世礼害怕打扰及川彻赛前准备,只是线上发了短讯给他,说自己搭乘的新干线延误,只能尽快赶过来,可能会迟到很久。
[对不起,阿彻,]世礼打出这些文字,[比赛一定加油!]
不知道是不是藤原薰跟司机说过赶时间,他车开得很快,连续过弯时摇摇晃晃,世礼发完讯息,渐渐有些晕车,靠在车窗睡着了。
她睡得不太安稳,路段不平时整个车身都会上下抖两下,她就迷迷糊糊皱着眉头,缩在后座的一角。

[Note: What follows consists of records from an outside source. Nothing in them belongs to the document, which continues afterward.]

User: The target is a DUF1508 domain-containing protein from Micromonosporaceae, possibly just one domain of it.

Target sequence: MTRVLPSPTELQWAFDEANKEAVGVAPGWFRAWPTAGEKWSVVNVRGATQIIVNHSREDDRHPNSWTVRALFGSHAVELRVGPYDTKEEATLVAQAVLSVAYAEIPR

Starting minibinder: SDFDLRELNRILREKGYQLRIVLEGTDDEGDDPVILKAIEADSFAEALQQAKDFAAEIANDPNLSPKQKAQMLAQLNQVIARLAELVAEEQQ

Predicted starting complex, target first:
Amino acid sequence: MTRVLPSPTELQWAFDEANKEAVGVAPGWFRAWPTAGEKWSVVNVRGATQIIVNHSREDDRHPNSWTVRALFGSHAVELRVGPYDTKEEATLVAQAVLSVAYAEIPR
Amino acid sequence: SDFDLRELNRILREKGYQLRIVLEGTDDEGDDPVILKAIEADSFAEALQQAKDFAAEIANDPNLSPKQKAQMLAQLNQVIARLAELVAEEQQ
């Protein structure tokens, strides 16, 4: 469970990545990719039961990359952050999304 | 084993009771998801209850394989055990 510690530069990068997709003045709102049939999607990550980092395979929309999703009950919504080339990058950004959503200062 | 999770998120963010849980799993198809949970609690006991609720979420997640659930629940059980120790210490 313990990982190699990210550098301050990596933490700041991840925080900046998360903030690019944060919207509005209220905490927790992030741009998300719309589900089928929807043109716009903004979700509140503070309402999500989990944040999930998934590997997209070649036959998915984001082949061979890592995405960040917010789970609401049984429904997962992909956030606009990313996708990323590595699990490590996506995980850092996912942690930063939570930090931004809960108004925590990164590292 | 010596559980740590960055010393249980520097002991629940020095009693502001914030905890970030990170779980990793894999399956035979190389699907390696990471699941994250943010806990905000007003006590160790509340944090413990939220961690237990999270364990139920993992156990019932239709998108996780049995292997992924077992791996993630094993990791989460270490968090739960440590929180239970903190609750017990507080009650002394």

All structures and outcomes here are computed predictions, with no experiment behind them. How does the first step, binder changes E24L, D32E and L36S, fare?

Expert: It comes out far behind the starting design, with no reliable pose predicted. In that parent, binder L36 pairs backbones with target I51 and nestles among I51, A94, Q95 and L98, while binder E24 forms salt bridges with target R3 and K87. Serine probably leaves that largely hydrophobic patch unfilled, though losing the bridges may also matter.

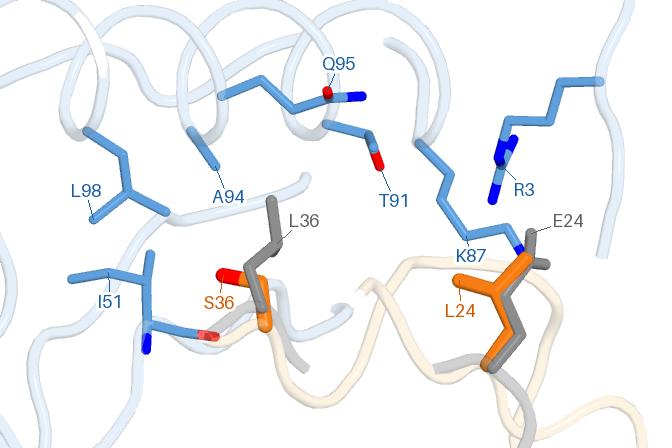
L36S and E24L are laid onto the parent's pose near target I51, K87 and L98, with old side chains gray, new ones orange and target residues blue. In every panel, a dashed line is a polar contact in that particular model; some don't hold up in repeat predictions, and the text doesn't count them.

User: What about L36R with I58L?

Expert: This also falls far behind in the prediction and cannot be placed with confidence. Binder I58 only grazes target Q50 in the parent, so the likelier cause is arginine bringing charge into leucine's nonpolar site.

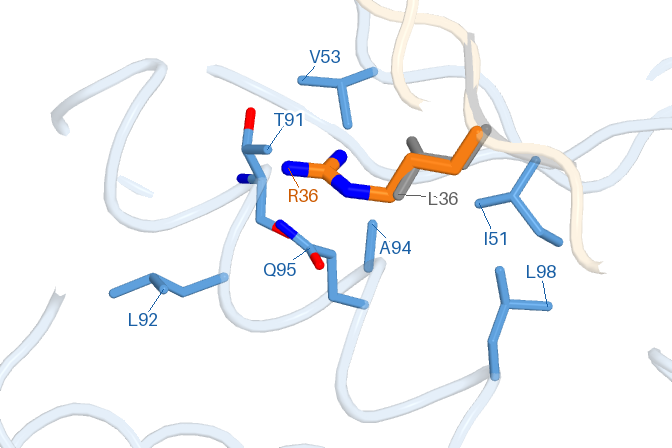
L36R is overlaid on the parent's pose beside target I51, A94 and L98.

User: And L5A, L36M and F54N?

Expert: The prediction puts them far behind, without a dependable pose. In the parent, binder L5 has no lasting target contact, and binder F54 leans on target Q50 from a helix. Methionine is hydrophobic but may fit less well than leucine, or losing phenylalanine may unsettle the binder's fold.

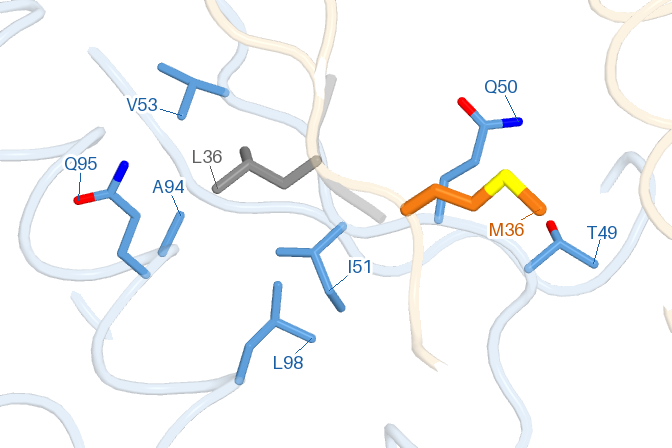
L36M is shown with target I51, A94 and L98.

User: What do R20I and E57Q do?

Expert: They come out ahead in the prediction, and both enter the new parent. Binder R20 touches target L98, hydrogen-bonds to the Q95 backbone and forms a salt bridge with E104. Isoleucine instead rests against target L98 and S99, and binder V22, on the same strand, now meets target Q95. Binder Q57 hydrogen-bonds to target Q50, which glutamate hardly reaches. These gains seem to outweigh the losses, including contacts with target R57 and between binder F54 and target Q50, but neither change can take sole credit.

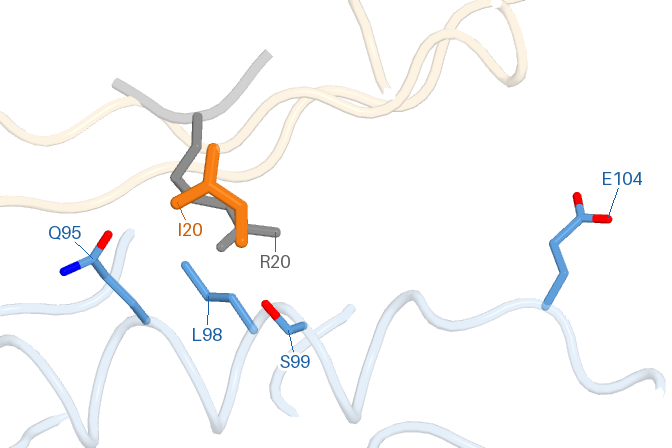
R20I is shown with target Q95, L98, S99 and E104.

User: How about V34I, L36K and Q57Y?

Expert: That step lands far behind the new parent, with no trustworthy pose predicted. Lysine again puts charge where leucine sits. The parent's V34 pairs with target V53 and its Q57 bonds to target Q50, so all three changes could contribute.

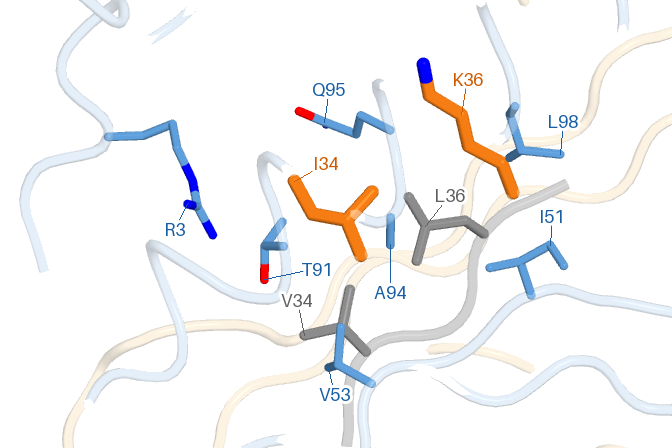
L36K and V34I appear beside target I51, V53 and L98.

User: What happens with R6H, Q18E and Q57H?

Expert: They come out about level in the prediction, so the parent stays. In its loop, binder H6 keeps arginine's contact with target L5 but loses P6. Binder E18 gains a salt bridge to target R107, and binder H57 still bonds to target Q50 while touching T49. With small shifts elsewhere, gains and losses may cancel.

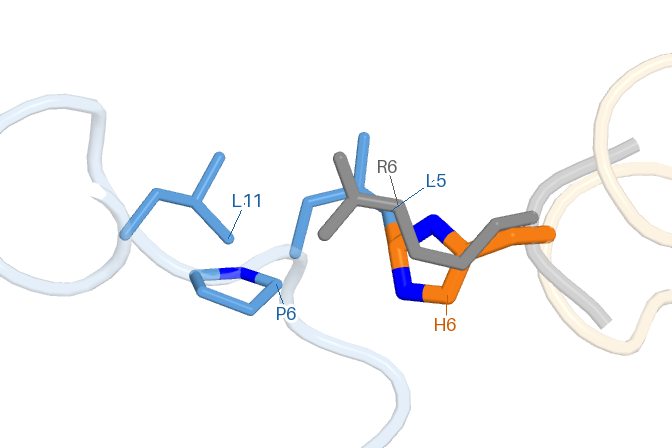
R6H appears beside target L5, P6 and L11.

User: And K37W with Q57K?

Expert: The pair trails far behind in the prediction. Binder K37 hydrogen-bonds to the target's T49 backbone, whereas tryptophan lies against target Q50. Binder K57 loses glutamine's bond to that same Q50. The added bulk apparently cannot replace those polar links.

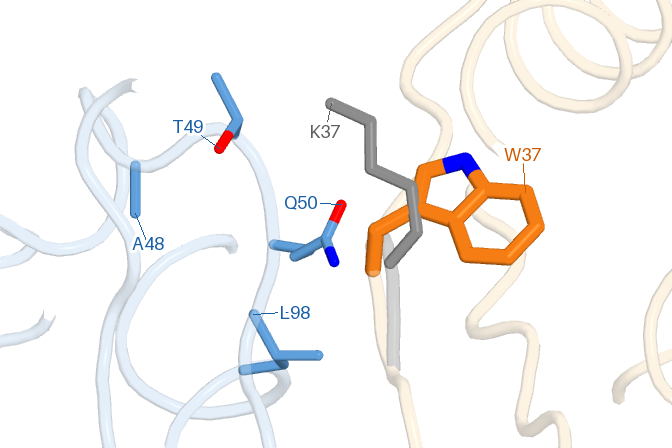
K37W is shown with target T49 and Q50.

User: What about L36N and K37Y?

时间在睡梦中变得混沌,再清醒地睁开眼时,车已经开到宫城县内,正在往赛场走。
世礼拿出手机,屏幕上有几条碎痕,就是在车站时摔的。
……手机不能开机了。
她皱起眉头,心底一直带着的惴惴不安在此刻上升,想不明白是哪里出了问题——有可能是电池也一并摔坏了,耗电迅速,才导致自行关机。
可这样,她就看不见及川彻是否有回复了。
“藤原小姐,”车停下来,司机提醒她,“您确定的地点已经抵达。”
世礼惊醒一般:“不好意思……能拜托你停在这等等我吗?”
“没有问题,您下单的是一整日的包车服务。”
她谢过司机下车,往里面走,越是向前,焦虑与不安就越是放大。
——太安静了。
就像是……比赛已经结束一样。
世礼想,她应该先问问司机时间的。
她走在空荡荡的体育馆里,暂时还没遇到人,白色轻纱的裙摆随着步伐荡来荡去,世礼原本觉得好看,但这时布料摩擦在腿上,触感和鞋跟踏在地砖上的声音混杂在一起,加剧心里的不适。
世礼慌了头,不知道拐向了哪里,有些不认识路。
空旷的走廊容易有回声,这让她下意识更加放轻脚步。
直到另一端尽头传来交谈声。
世礼依稀听见“排球”“比赛”几个字,以为是正好碰见要离场的青叶城西,脸上终于有了点笑容,她快步追着声音过去,但那里的人却不是她想见的。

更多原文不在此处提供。